# Exercise description
Copy out exactly the lines from the start of the data to the line containing "This is the". Include both.

# Provided data
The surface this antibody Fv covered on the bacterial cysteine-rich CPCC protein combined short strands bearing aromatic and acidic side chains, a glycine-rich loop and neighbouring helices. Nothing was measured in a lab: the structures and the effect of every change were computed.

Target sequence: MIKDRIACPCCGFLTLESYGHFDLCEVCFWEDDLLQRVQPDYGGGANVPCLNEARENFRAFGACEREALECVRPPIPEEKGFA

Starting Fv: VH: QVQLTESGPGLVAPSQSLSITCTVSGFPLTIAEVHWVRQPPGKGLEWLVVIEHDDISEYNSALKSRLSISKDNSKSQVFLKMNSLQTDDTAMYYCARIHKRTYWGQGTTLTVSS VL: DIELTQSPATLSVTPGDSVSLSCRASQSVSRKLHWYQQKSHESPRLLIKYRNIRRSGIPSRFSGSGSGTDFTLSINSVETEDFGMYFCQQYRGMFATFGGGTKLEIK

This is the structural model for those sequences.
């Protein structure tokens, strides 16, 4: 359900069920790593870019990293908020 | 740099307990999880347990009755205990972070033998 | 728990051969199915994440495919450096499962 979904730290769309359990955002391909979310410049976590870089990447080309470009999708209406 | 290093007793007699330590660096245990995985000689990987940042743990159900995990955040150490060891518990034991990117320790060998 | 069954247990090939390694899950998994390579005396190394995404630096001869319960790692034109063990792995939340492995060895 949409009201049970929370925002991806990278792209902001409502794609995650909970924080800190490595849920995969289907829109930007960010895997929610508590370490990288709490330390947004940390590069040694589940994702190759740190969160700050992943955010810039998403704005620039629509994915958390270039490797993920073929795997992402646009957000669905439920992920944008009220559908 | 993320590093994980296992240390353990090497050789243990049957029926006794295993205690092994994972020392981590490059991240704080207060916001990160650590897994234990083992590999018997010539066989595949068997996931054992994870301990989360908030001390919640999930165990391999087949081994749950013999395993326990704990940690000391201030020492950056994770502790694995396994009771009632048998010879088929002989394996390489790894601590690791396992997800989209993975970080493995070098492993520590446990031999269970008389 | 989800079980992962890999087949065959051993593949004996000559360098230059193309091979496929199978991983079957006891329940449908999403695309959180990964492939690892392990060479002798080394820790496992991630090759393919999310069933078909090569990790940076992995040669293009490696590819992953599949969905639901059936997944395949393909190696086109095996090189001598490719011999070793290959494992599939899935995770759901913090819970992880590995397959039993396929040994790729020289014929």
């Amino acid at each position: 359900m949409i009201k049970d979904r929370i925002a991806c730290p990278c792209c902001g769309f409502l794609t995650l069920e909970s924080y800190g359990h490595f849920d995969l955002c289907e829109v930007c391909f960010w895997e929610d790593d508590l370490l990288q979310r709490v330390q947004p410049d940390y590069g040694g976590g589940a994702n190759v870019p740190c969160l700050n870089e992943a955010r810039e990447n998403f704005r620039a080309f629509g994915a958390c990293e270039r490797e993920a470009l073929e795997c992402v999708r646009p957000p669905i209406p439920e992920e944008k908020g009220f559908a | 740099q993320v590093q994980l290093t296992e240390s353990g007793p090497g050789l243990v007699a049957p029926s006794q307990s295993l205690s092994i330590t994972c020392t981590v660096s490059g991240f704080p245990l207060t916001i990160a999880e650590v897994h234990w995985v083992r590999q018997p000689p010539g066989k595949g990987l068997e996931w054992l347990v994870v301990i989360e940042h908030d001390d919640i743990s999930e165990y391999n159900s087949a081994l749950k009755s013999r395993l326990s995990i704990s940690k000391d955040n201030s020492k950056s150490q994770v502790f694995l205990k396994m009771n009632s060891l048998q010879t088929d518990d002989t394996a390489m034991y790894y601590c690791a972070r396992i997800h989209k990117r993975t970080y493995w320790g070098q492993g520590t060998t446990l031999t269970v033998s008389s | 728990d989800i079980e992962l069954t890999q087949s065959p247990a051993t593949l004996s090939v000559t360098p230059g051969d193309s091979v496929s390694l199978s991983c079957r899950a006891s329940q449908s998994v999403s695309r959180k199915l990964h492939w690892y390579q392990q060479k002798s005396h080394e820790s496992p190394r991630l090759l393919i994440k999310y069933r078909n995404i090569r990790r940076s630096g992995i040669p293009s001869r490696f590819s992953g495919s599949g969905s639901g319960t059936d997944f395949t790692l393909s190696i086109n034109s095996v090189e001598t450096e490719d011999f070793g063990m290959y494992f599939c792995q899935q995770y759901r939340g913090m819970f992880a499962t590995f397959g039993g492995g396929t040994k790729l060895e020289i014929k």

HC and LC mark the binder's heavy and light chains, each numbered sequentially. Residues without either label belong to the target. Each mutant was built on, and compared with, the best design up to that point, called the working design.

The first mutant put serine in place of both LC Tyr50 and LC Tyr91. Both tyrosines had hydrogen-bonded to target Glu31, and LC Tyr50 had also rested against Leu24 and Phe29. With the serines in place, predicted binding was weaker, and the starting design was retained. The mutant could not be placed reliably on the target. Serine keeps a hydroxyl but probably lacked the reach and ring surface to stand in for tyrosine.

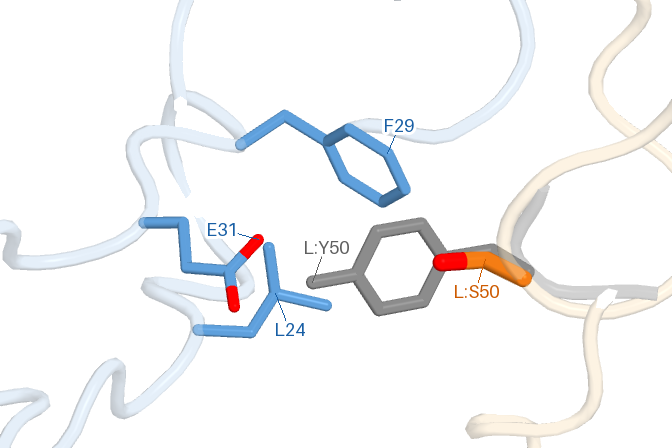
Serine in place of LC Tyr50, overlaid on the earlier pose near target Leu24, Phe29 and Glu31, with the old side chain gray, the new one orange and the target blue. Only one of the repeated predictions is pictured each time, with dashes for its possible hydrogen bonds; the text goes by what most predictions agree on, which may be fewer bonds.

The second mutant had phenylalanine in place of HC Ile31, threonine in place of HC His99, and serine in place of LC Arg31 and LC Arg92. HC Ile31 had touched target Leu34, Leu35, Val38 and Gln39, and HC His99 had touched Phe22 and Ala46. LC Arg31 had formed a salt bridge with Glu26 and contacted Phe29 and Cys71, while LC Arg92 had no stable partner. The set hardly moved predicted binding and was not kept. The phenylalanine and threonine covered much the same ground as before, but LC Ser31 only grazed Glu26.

# Written solution
The surface this antibody Fv covered on the bacterial cysteine-rich CPCC protein combined short strands bearing aromatic and acidic side chains, a glycine-rich loop and neighbouring helices. Nothing was measured in a lab: the structures and the effect of every change were computed.

Target sequence: MIKDRIACPCCGFLTLESYGHFDLCEVCFWEDDLLQRVQPDYGGGANVPCLNEARENFRAFGACEREALECVRPPIPEEKGFA

Starting Fv: VH: QVQLTESGPGLVAPSQSLSITCTVSGFPLTIAEVHWVRQPPGKGLEWLVVIEHDDISEYNSALKSRLSISKDNSKSQVFLKMNSLQTDDTAMYYCARIHKRTYWGQGTTLTVSS VL: DIELTQSPATLSVTPGDSVSLSCRASQSVSRKLHWYQQKSHESPRLLIKYRNIRRSGIPSRFSGSGSGTDFTLSINSVETEDFGMYFCQQYRGMFATFGGGTKLEIK

This is the structural model for those sequences.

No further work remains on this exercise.